The bank card association last week published a Smart Card Protection Profile, which delineates the technology's security vulnerabilities and steps that can be taken to counteract them.

A protection profile is an element in winning certification under the Common Criteria for Information Technology Security Evaluation. Visa posted its document for comment at the www.visa.com Internet site and is encouraging the entire chip card industry to go the Common Criteria route.

Certifications under Common Criteria and a similar program called Information Technology Security Evaluation Criteria, or ITSEC, are increasingly being sought by smart card, cryptographic system, and other data protection vendors as neutral endorsements of their products' effectiveness.

Vendors will be able to take the Visa protection profile's description of smart card security requirements and show the ways their own systems measure up. Those "security targets" would be submitted to independent, government-authorized laboratories.

Products that pass rigorous lab testing are assigned to categories- Evaluation Assurance Levels, as defined by the Common Criteria-ranging from EAL1 through EAL7, with the highest number denoting the most structured and airtight procedures.

Mondex International Ltd., the chip card venture begun in the early 1990s by National Westminster Bank of London and now controlled by MasterCard International Inc., is pursuing ITSEC E6, the highest level of assurance under that older methodology.

Outside the card industry, Microsoft Corp. said April 28 that its Windows NT 4.0 technology received an ITSEC E3 certification from a United Kingdom agency. NT's next version, Windows 2000, is to be submitted under Common Criteria, Microsoft said.

Common Criteria, derived in part from ITSEC, is becoming a standard, classified as ISO 15408 by the International Organization for Standardization. Visa said that by next year this standard will provide a basis for all smart card security evaluations.

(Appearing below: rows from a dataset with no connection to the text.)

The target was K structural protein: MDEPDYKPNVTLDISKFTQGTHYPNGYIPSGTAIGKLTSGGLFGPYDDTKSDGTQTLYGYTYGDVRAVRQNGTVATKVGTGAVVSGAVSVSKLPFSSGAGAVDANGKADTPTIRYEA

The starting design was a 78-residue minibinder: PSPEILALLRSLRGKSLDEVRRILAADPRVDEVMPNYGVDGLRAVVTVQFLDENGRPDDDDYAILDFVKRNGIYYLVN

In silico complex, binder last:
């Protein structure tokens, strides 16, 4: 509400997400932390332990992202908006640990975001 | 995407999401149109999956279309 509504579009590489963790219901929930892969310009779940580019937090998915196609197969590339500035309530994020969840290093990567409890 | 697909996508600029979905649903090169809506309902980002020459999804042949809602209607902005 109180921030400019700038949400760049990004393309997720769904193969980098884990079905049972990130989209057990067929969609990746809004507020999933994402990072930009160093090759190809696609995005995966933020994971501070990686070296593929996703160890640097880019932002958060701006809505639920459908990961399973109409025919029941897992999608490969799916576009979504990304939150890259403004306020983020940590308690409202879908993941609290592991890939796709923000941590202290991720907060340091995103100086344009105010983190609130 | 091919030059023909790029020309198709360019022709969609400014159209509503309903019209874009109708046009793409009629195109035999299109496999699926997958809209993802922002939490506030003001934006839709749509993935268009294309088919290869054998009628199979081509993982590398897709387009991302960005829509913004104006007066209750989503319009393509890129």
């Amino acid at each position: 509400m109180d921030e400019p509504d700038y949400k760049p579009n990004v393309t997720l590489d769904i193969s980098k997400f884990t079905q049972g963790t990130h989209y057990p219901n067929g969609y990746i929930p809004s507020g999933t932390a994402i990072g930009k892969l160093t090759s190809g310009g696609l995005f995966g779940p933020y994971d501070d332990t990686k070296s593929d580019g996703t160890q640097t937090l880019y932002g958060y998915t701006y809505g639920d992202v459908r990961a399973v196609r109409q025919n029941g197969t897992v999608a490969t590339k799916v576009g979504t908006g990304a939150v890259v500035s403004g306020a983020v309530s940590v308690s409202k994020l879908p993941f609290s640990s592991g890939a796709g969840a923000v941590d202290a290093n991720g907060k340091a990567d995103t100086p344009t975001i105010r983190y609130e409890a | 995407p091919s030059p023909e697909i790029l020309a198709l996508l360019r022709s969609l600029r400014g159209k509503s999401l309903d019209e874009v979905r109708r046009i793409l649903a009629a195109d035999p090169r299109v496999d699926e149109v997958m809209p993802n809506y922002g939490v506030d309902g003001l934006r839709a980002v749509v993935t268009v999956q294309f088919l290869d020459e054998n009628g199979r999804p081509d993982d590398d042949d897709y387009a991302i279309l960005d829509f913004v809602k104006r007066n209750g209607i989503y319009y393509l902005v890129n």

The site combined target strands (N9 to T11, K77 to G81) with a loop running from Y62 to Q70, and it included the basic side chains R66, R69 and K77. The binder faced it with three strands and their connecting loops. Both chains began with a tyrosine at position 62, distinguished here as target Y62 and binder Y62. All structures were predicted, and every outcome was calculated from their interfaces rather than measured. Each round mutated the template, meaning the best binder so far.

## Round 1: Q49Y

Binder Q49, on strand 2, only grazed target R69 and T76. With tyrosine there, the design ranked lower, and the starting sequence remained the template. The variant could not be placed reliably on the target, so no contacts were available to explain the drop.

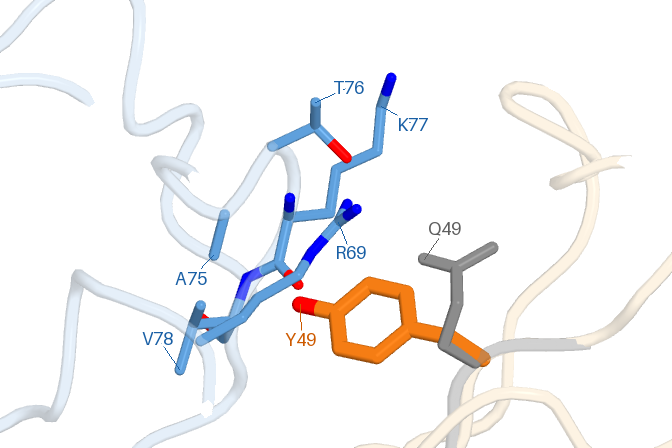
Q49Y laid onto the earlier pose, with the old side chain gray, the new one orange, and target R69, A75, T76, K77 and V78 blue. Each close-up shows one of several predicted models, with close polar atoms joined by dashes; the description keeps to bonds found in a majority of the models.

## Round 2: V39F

Lance Johnson, senior vice president of risk management at San Francisco-based Visa International, said its protection profile "is the culmination of everything we have learned" on every application and function relating to smart cards.

Visa, Mondex, and others dealing with electronic forms of money and highly valued information commodities have commissioned laboratories and consultants to perform sophisticated analyses and attacks, and to help build safeguards against observed threats.

The resulting protection profile "adds to the significant knowledge already demonstrated by the vendor community, and clearly specifies the threats smart cards face," Mr. Johnson said. "It provides vendors with a statement of security requirements and ensures, through validation by independent certified labs, that card security continues to meet our stringent, high standards."

Visa is offering its documentation as a basis for multiple-application cards, which carry services provided by companies in more than one industry, as well as for the more straightforward electronic purse or stored-value programs that proliferated in the early days of smart cards.

Mr. Johnson pointed out that another Visa standardization proposal, the Common Electronic Purse Specifications, has won widespread support. "The Visa Smart Card Protection Profile will allow CEPS issuers to systematically compare the security of products built to those specifications," he said.

He pledged that Visa will "continue to work with vendors to ensure that their efforts complement our own."